Heres the deal, for me personally I do not like my breasts, I do not like to be groped, its not a feature of myself I like. I do like nipple play, however, thats gender neutral.
Keep in mind your partner IS a man, not a woman with masculine characteristics. Theyre going to get rid of their breasts someday, they may even pass as a man someday, will you still like them the same then? Or are you limited to their body type?
On my end Ive had similar questions Ive asked myself, Ive always been attracted to males, feminine males even. One day my partner decided she was trans. Was this going to be a turn off? I had to fight with myself...'well, as long as she kept her penis' 'well...as long as she had small breasts'. No, no, no. In the end, if you cant love them for who they are, not who you want them to be, its not a real relationship. I decided in the end that I did not love them for their penis, but for them, and supported them in their transition. They were a woman to me and not a man.

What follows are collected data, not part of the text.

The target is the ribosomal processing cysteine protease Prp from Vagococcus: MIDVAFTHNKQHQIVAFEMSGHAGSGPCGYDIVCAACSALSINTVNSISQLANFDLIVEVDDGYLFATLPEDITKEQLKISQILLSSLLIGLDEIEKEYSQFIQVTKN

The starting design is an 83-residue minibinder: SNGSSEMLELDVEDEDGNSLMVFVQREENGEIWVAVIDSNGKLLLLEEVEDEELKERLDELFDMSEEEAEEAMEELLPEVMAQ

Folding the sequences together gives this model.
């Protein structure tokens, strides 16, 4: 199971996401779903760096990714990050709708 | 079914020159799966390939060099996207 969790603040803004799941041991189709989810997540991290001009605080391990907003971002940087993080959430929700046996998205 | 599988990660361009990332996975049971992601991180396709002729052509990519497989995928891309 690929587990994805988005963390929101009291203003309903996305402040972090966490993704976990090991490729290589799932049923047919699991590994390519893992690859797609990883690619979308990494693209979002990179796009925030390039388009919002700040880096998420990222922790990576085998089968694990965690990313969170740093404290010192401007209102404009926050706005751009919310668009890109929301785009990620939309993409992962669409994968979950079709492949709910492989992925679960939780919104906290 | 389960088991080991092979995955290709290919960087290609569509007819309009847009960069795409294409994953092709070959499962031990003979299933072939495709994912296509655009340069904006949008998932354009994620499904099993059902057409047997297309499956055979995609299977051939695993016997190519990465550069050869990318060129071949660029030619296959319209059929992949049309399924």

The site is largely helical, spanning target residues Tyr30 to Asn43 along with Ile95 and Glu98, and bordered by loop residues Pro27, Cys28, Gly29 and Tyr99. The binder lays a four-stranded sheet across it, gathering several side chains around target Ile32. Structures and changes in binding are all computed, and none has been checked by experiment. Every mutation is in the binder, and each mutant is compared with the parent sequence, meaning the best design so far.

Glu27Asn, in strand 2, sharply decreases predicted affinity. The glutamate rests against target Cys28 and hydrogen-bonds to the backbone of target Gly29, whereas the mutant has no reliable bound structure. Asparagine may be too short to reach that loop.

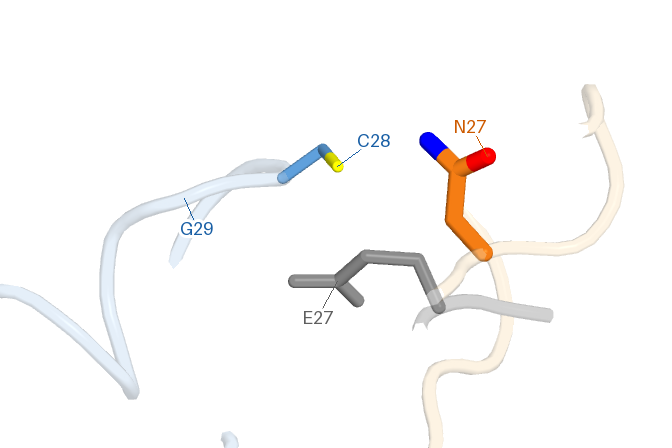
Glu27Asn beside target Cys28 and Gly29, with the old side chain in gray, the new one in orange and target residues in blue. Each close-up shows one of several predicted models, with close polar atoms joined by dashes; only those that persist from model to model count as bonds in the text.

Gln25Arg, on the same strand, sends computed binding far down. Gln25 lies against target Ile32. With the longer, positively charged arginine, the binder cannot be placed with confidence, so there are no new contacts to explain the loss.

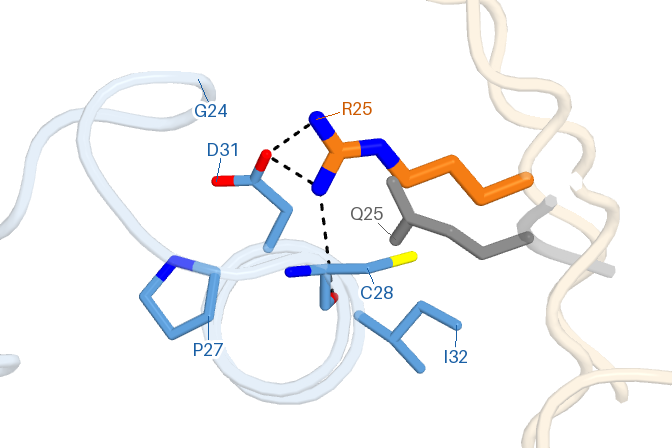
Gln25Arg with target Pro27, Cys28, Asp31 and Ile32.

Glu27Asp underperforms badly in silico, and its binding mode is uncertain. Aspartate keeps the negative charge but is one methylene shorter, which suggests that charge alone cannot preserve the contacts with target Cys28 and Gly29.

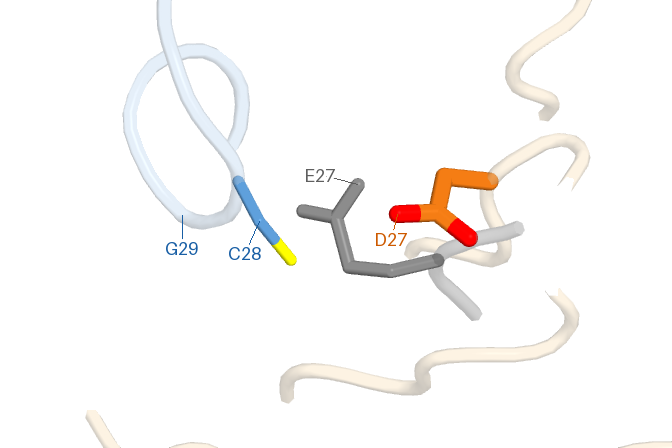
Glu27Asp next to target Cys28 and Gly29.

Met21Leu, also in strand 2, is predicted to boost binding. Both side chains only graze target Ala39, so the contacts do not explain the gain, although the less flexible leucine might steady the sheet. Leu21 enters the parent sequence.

Always remember, your friend is a man. Ask them what bithers their dysphoria. Groping of breasts could be one, even having a vagina may be weird. Do not love this person for something they are not.
Odds are though they might let you have full on intercourse regardless of dysphoria. As much as I dislike the lower area I use it quite often, simply because its all I have and it gives me pleasure, I cannot do without it in sexual encounters, my quirk is I hate getting looked at in lighted areas, its uncomfortable.